中盤へ降りて攻撃の起点を作ろうとするブラジルFWガビ・ヌネス、FWプリシラ、MFマルタには、なでしこジャパンの3センターバック(南萌華、熊谷紗希、高橋はなの3DF)が最終ラインから飛び出して対応。相手選手を積極的に捕まえにいく守備で、試合序盤を掌握した。
ブラジルの2ボランチ、アンジェリナとアナ・ビトーリアの両MFがなでしこジャパンの前線3人と2ボランチ(長野風花と長谷川唯の両MF)の間でボールを受けようとしていたが、この両ポジションのマークの受け渡しが円滑だったため大事に至らず。[5-4-1]の隊形で自陣へ下がるのみだったスペイン戦の後半と比べ、守備の段取りは整理されていた。
リスク回避の攻撃
スペイン戦では[4-4-2]と[3-4-2-1](自陣撤退時[5-4-1])の2つの布陣を使い分けたなでしこジャパン。自陣後方から丁寧にパスを繋ぐ姿勢が窺えたが、最終ラインの立ち位置が横に開きすぎたため、サイドバックやウイングバックがタッチライン際でボールを受けては相手のプレスをもろに浴び、苦し紛れにパスを出す場面が多かった。

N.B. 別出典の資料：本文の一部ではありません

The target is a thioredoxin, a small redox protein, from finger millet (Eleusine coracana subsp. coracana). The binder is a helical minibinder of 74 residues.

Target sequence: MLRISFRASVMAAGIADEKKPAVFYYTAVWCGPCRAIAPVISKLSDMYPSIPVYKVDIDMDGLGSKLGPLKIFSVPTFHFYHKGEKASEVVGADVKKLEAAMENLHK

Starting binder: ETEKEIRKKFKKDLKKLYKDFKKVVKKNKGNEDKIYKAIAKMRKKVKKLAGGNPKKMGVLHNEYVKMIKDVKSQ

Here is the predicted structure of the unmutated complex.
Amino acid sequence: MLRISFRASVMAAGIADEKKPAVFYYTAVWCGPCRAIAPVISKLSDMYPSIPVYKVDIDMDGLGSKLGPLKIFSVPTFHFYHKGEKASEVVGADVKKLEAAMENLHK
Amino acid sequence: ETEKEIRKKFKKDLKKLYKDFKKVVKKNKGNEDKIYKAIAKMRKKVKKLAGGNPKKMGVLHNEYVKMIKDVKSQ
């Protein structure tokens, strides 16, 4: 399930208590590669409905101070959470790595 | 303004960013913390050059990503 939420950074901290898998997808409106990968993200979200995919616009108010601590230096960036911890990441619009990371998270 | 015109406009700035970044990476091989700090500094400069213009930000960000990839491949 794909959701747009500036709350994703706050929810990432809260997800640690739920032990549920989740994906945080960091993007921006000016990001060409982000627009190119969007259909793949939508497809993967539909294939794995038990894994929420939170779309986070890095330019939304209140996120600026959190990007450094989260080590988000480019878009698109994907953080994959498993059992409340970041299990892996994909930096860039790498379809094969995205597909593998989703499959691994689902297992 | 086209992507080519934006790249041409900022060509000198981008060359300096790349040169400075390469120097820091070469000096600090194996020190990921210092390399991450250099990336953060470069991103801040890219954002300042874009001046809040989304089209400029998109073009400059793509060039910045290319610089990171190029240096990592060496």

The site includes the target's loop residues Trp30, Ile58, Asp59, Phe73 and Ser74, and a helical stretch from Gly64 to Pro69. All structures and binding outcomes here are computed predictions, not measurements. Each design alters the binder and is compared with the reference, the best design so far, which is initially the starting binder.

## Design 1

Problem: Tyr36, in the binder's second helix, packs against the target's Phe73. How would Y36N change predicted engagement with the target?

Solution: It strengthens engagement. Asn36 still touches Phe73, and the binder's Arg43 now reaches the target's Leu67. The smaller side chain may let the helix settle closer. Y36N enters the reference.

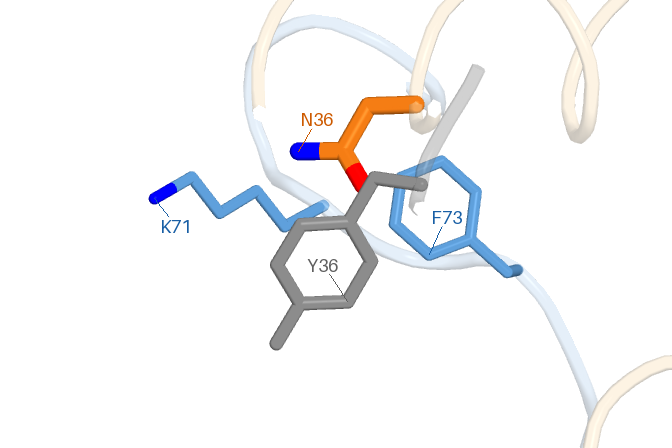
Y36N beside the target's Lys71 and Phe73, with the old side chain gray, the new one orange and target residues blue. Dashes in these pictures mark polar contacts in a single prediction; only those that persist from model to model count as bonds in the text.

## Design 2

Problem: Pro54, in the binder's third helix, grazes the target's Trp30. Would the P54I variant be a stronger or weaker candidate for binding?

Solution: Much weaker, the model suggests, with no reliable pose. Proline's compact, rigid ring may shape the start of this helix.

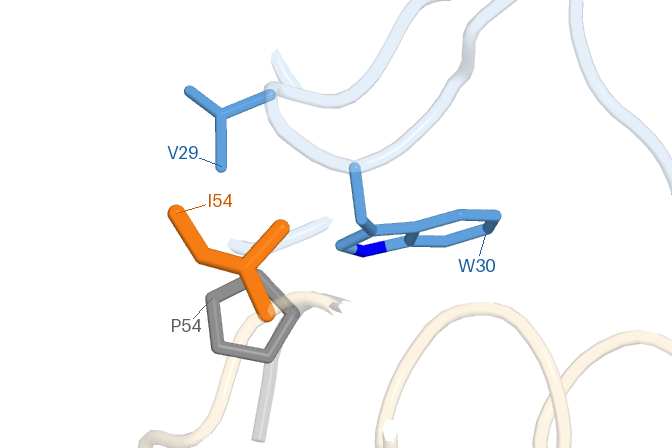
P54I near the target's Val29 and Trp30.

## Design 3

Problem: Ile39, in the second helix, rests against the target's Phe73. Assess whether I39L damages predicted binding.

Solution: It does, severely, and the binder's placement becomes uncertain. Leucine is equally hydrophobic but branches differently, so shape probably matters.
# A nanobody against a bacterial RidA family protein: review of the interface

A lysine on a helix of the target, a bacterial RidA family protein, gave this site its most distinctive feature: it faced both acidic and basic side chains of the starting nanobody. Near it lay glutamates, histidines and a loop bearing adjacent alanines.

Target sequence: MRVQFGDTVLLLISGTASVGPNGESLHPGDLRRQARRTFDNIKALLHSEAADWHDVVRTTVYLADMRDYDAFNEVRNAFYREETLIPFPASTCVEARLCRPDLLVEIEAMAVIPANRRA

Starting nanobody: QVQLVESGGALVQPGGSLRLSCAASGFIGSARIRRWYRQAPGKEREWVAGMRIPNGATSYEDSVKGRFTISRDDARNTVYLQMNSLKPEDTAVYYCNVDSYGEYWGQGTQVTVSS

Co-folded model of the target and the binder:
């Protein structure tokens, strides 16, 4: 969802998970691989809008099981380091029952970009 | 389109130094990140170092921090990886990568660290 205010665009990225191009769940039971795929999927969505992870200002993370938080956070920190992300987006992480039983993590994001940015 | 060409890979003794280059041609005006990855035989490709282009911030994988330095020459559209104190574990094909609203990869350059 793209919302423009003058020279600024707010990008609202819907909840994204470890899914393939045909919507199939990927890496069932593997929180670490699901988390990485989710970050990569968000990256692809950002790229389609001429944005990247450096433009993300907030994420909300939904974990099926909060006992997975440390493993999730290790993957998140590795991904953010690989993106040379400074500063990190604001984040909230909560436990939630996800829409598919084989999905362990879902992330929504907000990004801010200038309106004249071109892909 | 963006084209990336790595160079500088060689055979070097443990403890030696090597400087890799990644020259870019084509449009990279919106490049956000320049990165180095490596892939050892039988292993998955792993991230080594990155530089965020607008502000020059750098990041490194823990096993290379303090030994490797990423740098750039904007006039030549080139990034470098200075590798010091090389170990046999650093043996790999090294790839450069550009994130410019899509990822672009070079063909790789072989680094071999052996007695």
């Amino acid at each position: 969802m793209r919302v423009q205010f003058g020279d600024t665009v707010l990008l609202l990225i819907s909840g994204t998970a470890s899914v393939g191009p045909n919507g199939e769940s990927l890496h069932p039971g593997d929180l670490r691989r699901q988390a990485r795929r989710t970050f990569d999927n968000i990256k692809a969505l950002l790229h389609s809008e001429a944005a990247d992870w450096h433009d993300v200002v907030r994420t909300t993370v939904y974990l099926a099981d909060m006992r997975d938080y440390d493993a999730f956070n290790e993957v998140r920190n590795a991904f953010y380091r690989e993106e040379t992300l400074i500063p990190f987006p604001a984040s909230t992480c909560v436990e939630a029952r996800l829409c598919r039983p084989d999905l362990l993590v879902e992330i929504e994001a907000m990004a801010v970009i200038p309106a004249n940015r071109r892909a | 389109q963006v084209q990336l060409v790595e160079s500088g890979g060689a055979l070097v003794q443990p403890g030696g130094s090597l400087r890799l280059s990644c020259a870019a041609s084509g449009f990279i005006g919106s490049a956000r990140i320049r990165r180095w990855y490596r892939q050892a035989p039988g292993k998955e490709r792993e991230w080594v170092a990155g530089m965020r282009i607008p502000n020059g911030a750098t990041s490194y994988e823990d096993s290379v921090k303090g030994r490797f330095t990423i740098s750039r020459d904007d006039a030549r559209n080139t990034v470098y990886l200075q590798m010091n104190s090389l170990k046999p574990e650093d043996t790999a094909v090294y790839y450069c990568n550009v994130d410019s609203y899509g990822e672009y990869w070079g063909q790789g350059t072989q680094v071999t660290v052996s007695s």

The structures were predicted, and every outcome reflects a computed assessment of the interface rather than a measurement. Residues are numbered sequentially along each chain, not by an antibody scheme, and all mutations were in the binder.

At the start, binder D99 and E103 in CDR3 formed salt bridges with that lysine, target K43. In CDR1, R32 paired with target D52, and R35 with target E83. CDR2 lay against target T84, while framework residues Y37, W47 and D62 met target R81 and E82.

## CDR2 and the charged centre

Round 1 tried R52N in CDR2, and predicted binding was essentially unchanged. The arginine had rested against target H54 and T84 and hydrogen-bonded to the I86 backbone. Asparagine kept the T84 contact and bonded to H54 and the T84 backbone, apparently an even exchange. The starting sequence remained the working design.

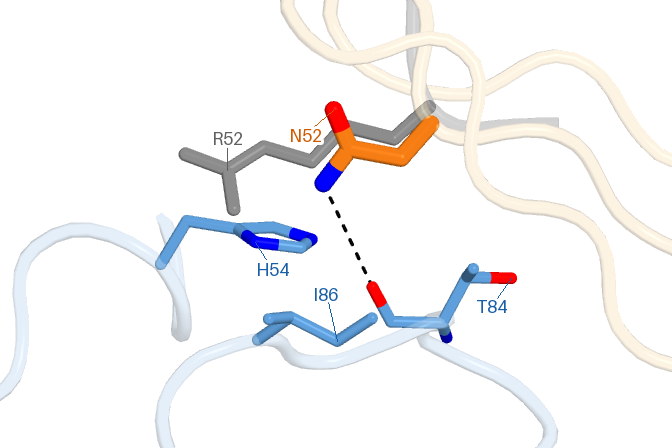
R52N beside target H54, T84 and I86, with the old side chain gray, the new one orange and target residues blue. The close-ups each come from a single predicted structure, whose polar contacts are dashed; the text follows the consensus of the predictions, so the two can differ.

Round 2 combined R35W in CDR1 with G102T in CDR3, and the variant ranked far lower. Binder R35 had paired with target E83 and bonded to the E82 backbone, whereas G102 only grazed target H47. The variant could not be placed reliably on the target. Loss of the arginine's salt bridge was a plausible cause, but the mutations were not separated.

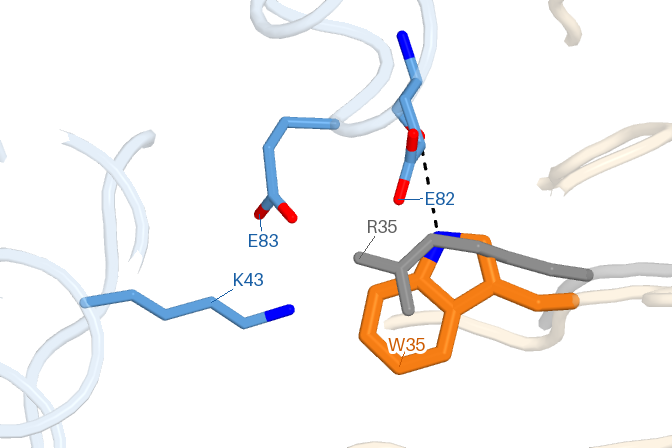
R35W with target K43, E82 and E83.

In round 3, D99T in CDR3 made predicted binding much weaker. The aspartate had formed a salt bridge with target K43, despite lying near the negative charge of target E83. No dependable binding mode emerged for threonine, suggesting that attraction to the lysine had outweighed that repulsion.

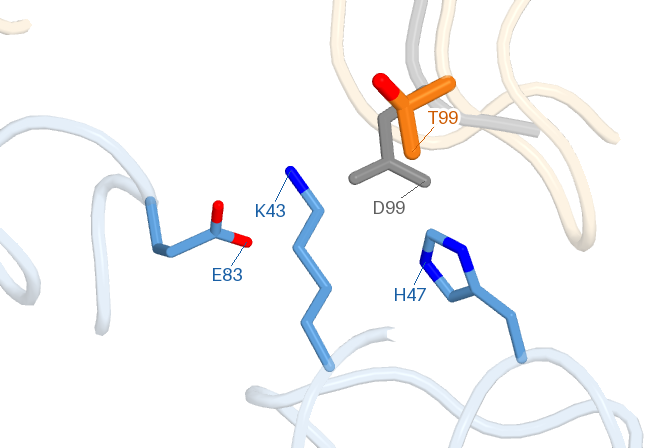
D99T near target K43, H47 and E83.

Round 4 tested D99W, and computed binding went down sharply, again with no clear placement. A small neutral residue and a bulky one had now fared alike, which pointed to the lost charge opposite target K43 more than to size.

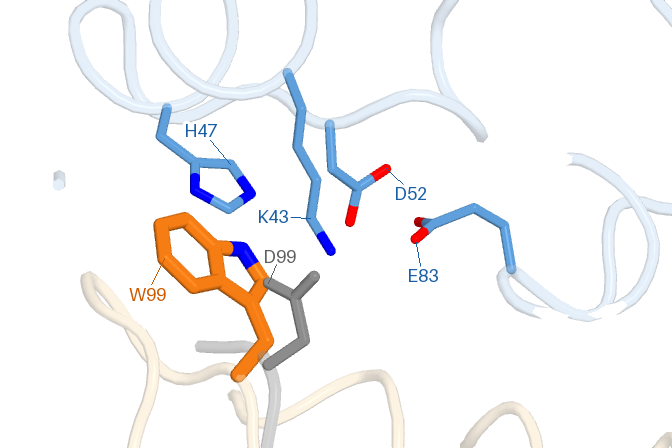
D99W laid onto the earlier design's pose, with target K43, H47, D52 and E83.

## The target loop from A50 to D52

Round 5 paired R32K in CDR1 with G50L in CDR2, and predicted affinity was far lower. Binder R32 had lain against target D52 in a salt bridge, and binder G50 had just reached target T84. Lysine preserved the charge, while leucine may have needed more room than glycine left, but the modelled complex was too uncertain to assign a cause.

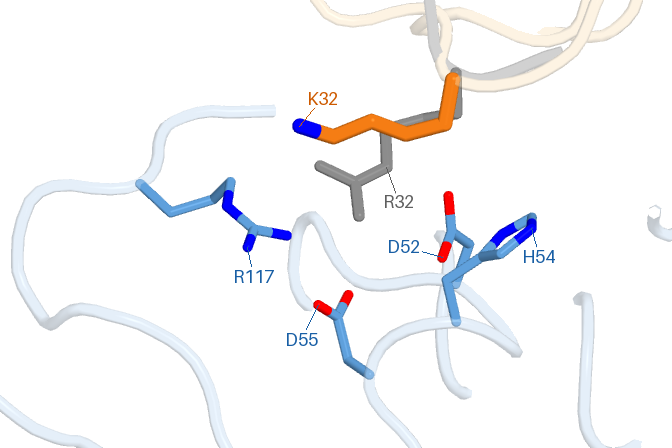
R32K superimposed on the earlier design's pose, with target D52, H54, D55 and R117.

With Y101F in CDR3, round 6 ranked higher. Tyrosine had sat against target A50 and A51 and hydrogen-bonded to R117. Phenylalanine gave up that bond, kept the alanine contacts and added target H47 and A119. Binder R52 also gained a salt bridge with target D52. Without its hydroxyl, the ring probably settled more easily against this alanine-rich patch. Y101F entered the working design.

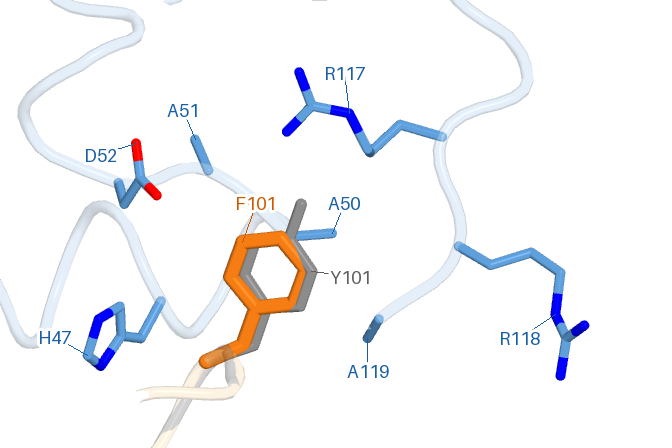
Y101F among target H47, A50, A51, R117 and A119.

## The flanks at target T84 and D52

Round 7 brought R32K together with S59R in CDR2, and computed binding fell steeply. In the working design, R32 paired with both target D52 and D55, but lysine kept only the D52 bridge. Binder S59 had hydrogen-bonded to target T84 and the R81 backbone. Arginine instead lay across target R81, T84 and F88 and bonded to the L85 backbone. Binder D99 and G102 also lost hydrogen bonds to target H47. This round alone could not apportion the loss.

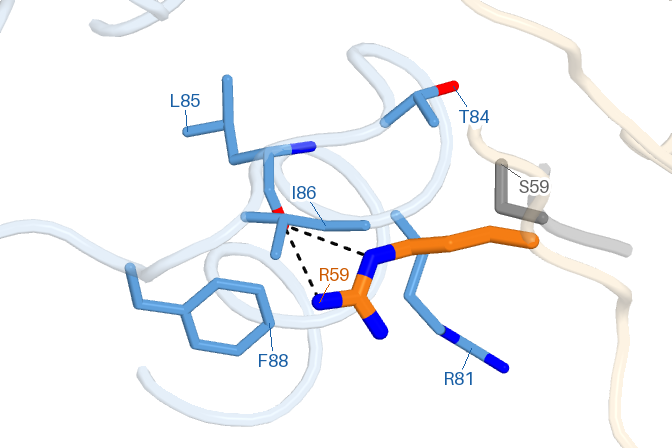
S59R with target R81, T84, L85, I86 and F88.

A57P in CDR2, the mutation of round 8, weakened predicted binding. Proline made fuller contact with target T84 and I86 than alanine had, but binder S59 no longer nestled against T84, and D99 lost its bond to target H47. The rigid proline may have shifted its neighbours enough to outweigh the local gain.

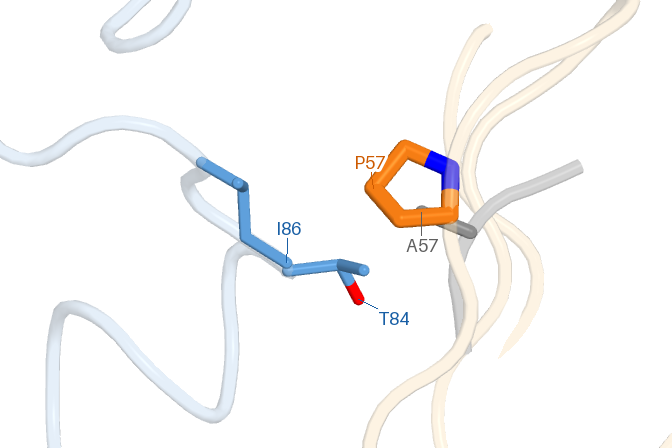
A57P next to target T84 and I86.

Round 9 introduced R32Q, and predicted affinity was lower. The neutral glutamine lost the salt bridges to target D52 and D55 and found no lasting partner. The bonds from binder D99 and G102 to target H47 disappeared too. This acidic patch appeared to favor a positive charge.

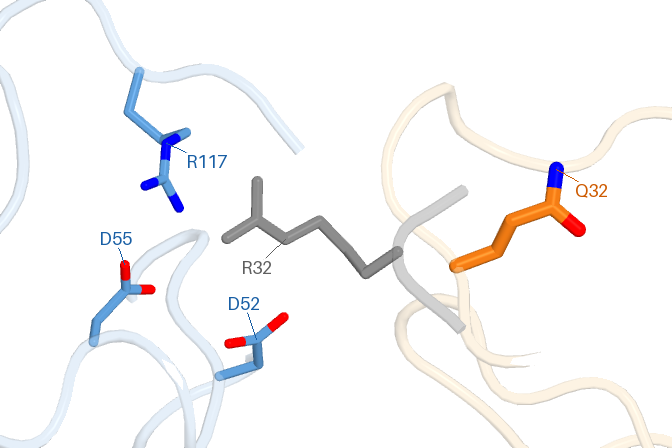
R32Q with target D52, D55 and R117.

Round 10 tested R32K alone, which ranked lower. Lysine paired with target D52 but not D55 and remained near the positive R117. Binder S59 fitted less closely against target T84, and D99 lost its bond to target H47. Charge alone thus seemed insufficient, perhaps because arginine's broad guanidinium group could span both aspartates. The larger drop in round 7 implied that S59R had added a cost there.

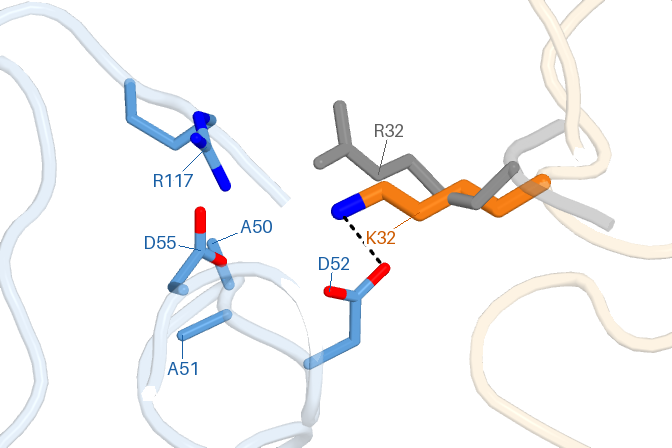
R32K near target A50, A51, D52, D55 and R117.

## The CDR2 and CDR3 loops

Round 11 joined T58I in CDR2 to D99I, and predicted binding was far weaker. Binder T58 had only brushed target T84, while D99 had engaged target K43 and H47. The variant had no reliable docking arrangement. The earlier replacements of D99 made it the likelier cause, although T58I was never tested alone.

サイドバックやウイングバックが自陣後方タッチライン際でボールを受けた場合、この時点で左右どちらかのパスコースが消えるため、パスを出せる角度が180度方向に限られる。スペイン戦の前半は古賀とDF清水梨紗(この試合後に負傷離脱)の両サイドバック、後半に右ウイングバックを務めた清水がこの位置でボールを受けたため、なでしこジャパンのパスワークが手詰まりになっていた。
今回のブラジル戦では、自陣でボールを失うリスクを避けるべく、前線3人へのロングパスを多用。ボランチの長谷川も敵陣のサイドへ時折流れ、ボールの収めどころとなっていた。
自陣後方からパスを繋ぐ際の選手配置の悪さ。この問題は棚上げされたが、現状のメンバーでできる最良の攻撃を選択したのは良かった。
前半19分に繰り出した速攻では、宮澤が敵陣右サイドでボールを受け、ゴール前に低弾道クロスを送る。このラストパスに田中が右足で合わせたが、このシュートがゴール枠外に逸れてしまう。なでしこジャパンとしては物にしたいビッグチャンスだった。
前半アディショナルタイム、守屋が敵陣ペナルティアーク内から放ったシュートが、ペナルティエリア内に立っていたブラジルDFラファエレの腕に当たる。これがハンドの反則と見なされ、なでしこジャパンにPKが与えられるも、田中のキックが相手GKロレナにキャッチされてしまう。前半に訪れた2度の得点チャンスを逃したことが、後半に尾を引く形となった。